Dataset entries:
========================================================================
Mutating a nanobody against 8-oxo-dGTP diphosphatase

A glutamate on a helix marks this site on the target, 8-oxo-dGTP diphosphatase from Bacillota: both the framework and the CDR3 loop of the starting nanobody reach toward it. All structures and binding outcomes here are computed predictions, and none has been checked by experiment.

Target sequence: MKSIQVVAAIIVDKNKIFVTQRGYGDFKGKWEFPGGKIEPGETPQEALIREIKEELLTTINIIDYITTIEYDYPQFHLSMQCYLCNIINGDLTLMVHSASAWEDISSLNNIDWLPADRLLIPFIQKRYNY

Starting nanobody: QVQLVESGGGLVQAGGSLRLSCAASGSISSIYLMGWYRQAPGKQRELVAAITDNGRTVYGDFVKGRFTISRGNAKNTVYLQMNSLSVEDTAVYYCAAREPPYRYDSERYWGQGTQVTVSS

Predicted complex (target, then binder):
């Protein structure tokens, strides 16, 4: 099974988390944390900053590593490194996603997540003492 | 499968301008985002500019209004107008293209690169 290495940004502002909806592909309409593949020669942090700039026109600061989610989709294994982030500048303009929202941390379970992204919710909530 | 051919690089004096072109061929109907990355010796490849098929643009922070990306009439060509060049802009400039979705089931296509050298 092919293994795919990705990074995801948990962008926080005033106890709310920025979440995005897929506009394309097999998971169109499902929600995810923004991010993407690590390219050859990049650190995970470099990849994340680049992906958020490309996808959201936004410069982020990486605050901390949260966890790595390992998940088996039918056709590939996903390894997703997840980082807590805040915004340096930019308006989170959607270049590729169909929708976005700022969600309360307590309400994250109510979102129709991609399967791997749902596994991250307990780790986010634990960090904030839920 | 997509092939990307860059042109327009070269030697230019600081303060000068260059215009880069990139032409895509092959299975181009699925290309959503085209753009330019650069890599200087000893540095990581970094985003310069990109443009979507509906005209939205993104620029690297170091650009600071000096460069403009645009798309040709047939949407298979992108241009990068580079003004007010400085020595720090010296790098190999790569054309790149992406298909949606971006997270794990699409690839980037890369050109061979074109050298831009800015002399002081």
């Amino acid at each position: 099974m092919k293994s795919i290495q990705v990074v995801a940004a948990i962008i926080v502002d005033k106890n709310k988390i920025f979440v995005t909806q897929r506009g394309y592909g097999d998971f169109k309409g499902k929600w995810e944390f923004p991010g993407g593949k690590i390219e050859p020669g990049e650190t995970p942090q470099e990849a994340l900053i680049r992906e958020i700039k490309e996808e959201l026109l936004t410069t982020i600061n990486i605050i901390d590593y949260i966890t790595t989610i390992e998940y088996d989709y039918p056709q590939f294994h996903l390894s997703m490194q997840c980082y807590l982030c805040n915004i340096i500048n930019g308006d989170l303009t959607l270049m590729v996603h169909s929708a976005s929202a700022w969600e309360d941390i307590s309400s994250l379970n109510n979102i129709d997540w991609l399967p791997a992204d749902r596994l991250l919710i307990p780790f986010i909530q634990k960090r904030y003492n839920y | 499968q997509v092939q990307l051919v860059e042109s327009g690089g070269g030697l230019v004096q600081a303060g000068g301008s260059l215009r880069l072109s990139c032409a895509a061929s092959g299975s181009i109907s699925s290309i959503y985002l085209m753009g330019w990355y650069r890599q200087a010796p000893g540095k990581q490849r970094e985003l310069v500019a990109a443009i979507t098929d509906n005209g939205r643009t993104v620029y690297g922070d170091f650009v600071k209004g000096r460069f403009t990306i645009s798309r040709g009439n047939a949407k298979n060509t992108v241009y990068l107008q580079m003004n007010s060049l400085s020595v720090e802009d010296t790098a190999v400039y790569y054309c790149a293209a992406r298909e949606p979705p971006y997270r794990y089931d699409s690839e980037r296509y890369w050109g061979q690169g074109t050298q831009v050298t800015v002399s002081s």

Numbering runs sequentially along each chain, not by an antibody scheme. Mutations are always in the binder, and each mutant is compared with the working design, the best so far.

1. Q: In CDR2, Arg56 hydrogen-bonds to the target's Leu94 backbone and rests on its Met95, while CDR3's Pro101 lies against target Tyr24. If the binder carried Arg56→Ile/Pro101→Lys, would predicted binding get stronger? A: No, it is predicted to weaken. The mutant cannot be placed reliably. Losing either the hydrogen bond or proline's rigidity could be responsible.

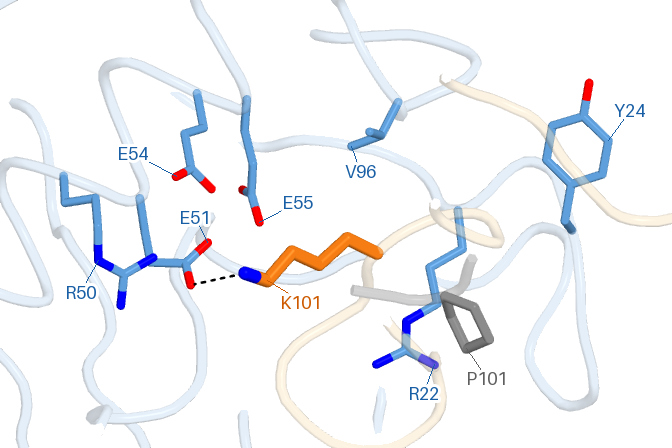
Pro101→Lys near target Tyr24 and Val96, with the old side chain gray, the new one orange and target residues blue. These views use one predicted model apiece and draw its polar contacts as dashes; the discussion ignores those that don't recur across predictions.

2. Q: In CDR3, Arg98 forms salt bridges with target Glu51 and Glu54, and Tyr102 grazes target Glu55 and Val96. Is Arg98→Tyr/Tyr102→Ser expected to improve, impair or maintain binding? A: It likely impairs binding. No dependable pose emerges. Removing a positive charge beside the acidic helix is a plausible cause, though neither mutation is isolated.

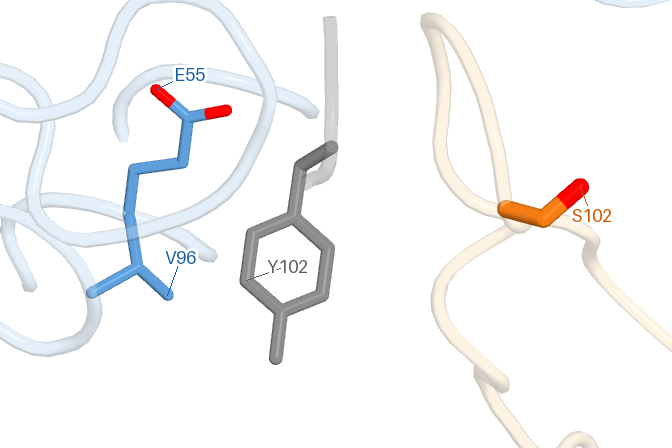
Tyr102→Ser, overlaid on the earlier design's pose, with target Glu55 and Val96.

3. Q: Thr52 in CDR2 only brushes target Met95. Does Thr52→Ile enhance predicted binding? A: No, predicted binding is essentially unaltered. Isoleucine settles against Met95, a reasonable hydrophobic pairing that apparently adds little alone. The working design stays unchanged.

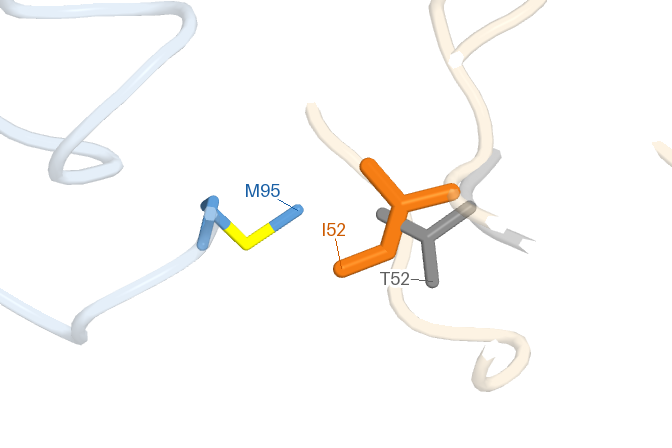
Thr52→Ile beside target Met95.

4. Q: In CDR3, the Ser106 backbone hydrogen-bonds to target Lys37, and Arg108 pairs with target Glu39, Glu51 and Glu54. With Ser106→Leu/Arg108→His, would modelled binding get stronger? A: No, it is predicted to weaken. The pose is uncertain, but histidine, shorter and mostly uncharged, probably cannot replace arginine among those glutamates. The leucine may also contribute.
========================================================================
Scan the lines above for "cannot", then copy every one that has it.

1. Q: In CDR2, Arg56 hydrogen-bonds to the target's Leu94 backbone and rests on its Met95, while CDR3's Pro101 lies against target Tyr24. If the binder carried Arg56→Ile/Pro101→Lys, would predicted binding get stronger? A: No, it is predicted to weaken. The mutant cannot be placed reliably. Losing either the hydrogen bond or proline's rigidity could be responsible.
4. Q: In CDR3, the Ser106 backbone hydrogen-bonds to target Lys37, and Arg108 pairs with target Glu39, Glu51 and Glu54. With Ser106→Leu/Arg108→His, would modelled binding get stronger? A: No, it is predicted to weaken. The pose is uncertain, but histidine, shorter and mostly uncharged, probably cannot replace arginine among those glutamates. The leucine may also contribute.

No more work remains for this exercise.